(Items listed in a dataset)

= = =

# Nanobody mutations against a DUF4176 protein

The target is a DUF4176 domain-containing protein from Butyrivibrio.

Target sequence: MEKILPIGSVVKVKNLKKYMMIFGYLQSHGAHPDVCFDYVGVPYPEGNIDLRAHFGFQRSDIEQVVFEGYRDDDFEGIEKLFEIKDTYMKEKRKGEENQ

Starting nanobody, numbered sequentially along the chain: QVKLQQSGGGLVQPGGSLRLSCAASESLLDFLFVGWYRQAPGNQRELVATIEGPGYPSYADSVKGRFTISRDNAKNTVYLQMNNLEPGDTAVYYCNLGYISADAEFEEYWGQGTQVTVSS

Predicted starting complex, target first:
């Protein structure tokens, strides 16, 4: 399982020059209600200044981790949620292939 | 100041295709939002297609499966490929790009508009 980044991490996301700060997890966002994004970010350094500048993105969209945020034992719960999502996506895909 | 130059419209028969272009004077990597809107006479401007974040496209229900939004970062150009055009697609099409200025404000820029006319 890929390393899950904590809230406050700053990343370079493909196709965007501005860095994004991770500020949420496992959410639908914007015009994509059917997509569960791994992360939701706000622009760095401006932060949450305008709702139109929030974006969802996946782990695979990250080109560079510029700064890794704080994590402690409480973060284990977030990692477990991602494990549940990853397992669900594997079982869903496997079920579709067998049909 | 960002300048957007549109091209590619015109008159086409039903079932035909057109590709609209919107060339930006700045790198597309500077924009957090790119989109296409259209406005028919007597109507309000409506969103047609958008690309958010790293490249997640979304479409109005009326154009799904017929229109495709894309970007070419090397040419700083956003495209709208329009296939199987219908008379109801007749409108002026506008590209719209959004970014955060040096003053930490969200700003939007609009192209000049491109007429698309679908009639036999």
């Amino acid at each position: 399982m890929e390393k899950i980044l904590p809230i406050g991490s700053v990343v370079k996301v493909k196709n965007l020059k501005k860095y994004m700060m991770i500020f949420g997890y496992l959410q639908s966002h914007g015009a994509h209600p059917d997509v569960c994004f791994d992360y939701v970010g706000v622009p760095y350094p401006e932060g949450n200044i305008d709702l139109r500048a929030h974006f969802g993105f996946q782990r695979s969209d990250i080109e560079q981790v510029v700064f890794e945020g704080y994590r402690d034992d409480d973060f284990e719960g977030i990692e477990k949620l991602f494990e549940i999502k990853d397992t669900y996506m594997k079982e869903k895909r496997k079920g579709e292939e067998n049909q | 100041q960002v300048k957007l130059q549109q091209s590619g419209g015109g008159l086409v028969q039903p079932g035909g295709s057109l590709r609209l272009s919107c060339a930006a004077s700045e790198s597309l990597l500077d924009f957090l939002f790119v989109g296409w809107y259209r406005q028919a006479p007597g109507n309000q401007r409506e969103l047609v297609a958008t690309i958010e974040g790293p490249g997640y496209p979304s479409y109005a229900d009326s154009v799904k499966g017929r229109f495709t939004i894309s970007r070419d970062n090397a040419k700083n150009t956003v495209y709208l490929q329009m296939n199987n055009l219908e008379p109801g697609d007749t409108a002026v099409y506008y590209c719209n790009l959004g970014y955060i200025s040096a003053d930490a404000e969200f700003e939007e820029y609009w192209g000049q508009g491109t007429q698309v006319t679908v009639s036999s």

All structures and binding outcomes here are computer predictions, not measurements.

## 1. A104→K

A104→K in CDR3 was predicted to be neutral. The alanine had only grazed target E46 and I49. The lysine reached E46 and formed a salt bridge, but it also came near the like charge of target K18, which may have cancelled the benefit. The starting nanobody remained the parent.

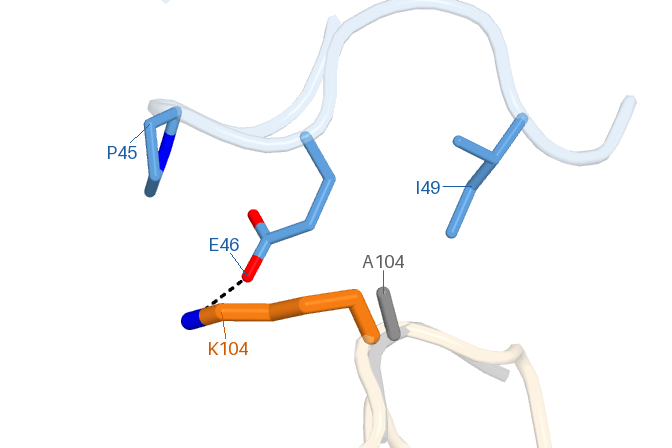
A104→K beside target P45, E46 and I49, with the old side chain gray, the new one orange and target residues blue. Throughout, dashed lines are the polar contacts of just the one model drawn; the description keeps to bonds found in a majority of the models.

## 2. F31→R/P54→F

= = =

▶ **Task statement**
In the entries above, find lines with "chain" and copy each.

▶ **Result of this task**
Starting nanobody, numbered sequentially along the chain: QVKLQQSGGGLVQPGGSLRLSCAASESLLDFLFVGWYRQAPGNQRELVATIEGPGYPSYADSVKGRFTISRDNAKNTVYLQMNNLEPGDTAVYYCNLGYISADAEFEEYWGQGTQVTVSS
A104→K beside target P45, E46 and I49, with the old side chain gray, the new one orange and target residues blue. Throughout, dashed lines are the polar contacts of just the one model drawn; the description keeps to bonds found in a majority of the models.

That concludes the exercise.